Why do we dodge to begin with? Especially in landscape and architectural photography, dodging has the effect of promoting the subject from its surroundings. Reckless dodging quickly makes the image unbelievable, but even in moderation, local exposure adjustments can produce conflicting effects. Bumping exposure:
- Tends to visually desaturate colors.
- Condenses the tonal details into a smaller dynamic range.
- Creates visible halos in the thumbnail.
In the last vlog on light painting, we used dodging to draw attention to a subject.
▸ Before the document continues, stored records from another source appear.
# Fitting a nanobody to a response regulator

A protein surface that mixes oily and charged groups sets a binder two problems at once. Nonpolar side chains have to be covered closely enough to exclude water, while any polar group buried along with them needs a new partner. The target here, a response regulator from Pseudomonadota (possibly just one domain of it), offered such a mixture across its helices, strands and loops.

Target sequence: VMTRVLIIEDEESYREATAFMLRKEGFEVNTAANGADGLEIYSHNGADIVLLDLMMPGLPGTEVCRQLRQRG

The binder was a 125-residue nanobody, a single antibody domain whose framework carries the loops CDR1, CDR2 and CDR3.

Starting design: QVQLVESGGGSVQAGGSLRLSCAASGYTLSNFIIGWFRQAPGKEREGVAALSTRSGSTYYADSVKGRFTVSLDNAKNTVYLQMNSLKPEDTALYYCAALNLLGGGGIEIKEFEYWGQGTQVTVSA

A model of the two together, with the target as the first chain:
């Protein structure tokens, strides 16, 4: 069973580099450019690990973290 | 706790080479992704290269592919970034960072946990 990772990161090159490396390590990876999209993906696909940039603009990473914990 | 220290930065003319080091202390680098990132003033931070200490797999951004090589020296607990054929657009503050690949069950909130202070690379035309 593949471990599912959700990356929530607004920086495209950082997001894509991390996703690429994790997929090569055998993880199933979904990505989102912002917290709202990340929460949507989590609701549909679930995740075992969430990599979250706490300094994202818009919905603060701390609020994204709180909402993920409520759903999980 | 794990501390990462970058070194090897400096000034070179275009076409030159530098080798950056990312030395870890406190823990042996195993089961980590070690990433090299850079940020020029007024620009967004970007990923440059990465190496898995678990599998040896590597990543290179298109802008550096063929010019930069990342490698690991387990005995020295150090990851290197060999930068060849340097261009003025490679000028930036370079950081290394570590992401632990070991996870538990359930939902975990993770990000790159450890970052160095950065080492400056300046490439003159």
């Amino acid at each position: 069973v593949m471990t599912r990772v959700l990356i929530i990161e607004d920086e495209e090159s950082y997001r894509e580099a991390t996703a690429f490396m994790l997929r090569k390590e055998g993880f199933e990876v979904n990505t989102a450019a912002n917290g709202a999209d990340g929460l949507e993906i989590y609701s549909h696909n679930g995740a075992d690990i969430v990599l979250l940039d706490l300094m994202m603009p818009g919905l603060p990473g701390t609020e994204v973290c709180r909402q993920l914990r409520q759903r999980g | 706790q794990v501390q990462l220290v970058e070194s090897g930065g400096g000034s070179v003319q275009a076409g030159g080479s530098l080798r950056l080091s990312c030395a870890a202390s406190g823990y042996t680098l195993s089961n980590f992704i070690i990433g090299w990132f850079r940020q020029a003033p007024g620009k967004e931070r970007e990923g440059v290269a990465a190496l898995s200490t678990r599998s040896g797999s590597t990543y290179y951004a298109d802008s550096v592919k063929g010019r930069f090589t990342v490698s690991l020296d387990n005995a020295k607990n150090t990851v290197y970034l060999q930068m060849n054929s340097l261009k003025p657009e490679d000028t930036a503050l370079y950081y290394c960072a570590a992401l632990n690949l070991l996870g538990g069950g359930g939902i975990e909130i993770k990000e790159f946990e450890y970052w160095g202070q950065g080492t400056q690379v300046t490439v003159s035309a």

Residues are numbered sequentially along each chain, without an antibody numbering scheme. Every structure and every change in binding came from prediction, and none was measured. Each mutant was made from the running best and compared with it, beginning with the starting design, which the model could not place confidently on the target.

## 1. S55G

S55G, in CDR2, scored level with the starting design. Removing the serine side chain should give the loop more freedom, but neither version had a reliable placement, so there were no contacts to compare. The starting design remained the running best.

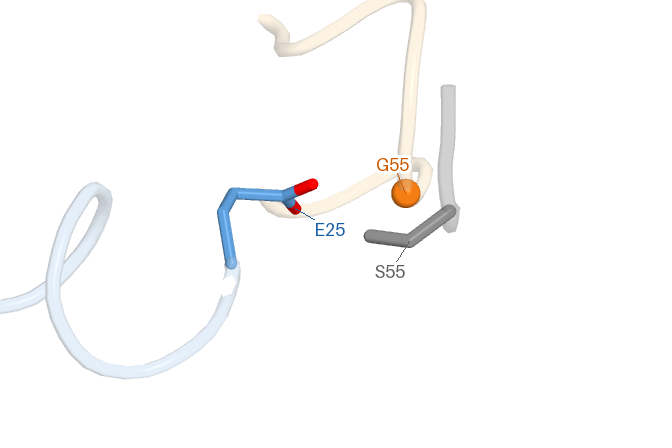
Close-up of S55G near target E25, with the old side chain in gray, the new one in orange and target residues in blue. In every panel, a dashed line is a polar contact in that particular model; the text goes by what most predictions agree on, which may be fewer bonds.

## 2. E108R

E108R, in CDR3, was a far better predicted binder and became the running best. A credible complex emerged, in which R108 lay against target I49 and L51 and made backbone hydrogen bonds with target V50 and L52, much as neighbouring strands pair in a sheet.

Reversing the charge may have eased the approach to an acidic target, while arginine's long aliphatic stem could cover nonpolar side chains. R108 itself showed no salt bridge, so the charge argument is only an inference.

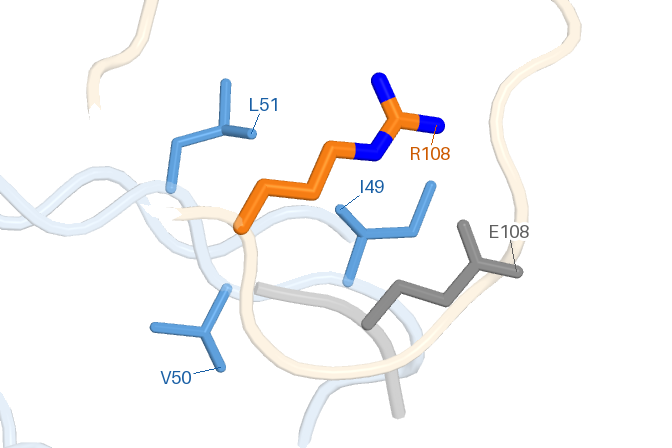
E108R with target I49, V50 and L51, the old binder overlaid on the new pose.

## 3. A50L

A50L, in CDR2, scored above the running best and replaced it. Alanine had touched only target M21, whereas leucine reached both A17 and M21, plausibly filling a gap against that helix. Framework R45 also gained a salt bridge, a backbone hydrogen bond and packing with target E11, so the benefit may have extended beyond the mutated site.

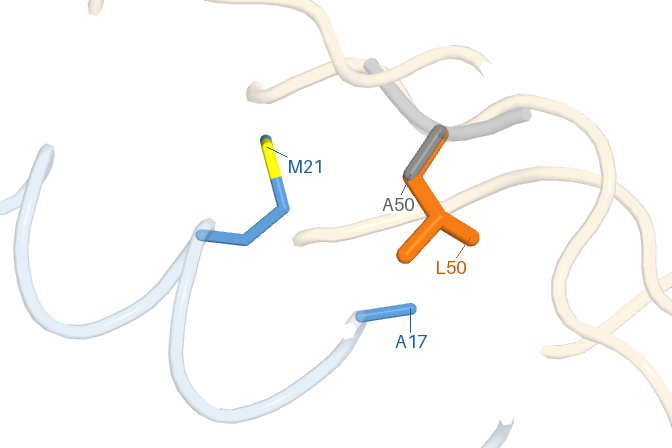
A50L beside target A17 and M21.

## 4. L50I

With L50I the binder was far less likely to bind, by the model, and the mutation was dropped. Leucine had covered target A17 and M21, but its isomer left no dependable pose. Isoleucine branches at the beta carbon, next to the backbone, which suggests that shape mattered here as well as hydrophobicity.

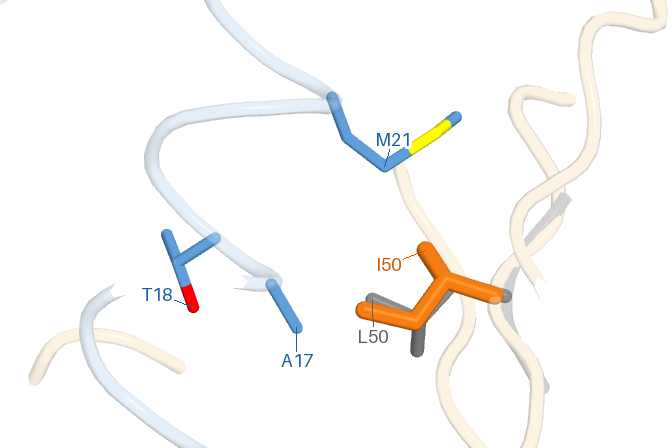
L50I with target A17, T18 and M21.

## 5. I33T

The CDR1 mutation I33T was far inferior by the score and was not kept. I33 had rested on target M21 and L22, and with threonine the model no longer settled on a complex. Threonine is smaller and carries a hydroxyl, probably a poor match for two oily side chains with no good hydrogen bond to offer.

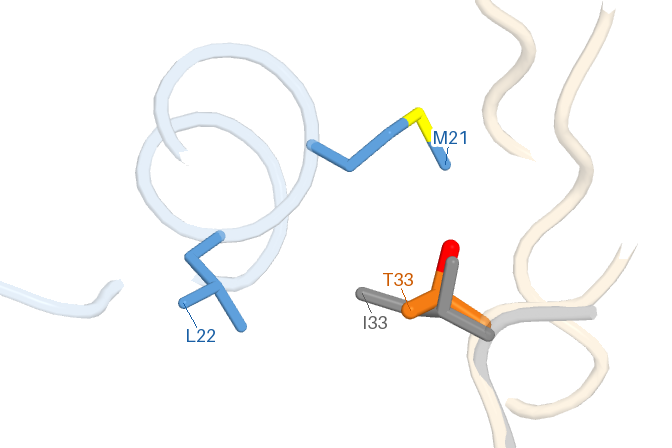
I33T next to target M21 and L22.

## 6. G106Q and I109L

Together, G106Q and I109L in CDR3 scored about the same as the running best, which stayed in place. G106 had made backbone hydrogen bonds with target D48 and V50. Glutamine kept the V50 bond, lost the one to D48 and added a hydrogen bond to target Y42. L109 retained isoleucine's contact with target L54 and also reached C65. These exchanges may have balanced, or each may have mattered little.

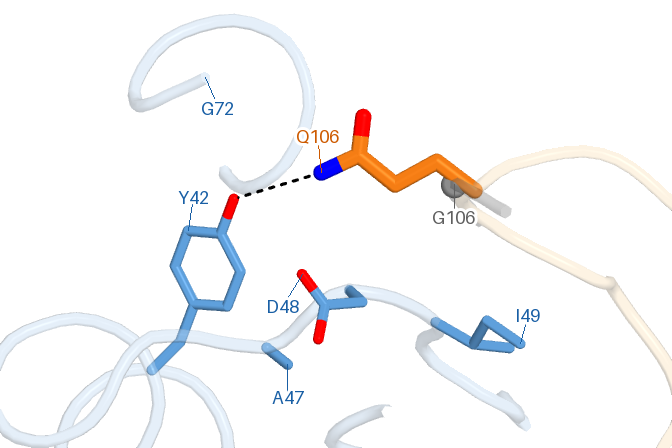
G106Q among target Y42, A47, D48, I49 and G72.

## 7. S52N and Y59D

Although we mostly used exposure, there other ways to accomplish a similar effect without the same drawbacks.
Before light painting, don’t forget to identify the key players in the image: composition, shapes, and lighting. Here are 5 alternatives to dodging you can use to highlight — or downplay — subjects when light painting:
- White balance: Regions of strong neutral tones are especially great to showcase color temperature adjustments. The reverse is just as powerful: downplay distracting regions by cooling unimportant details.
- Saturation: Saturated colors tend to draw attention, so rather than bumping global saturation, it’s advantageous to brush it in selectively. Before adjusting a subject’s saturation, make sure it doesn’t clash with the overall color palette.
- Shadows: Bumping shadows brings out details without crushing the dynamic range or blowing highlights and whites. When you need to calm a distracting region, do the opposite.
- Contrast: Combined with moderate exposure, contrast tends to saturate colors and increase the dynamic spread between shadows and highlights.
- Whites: Bumping whites adds brilliance to a subject while preserving saturation.
What are your favorite ways to bring out a subject without dodging?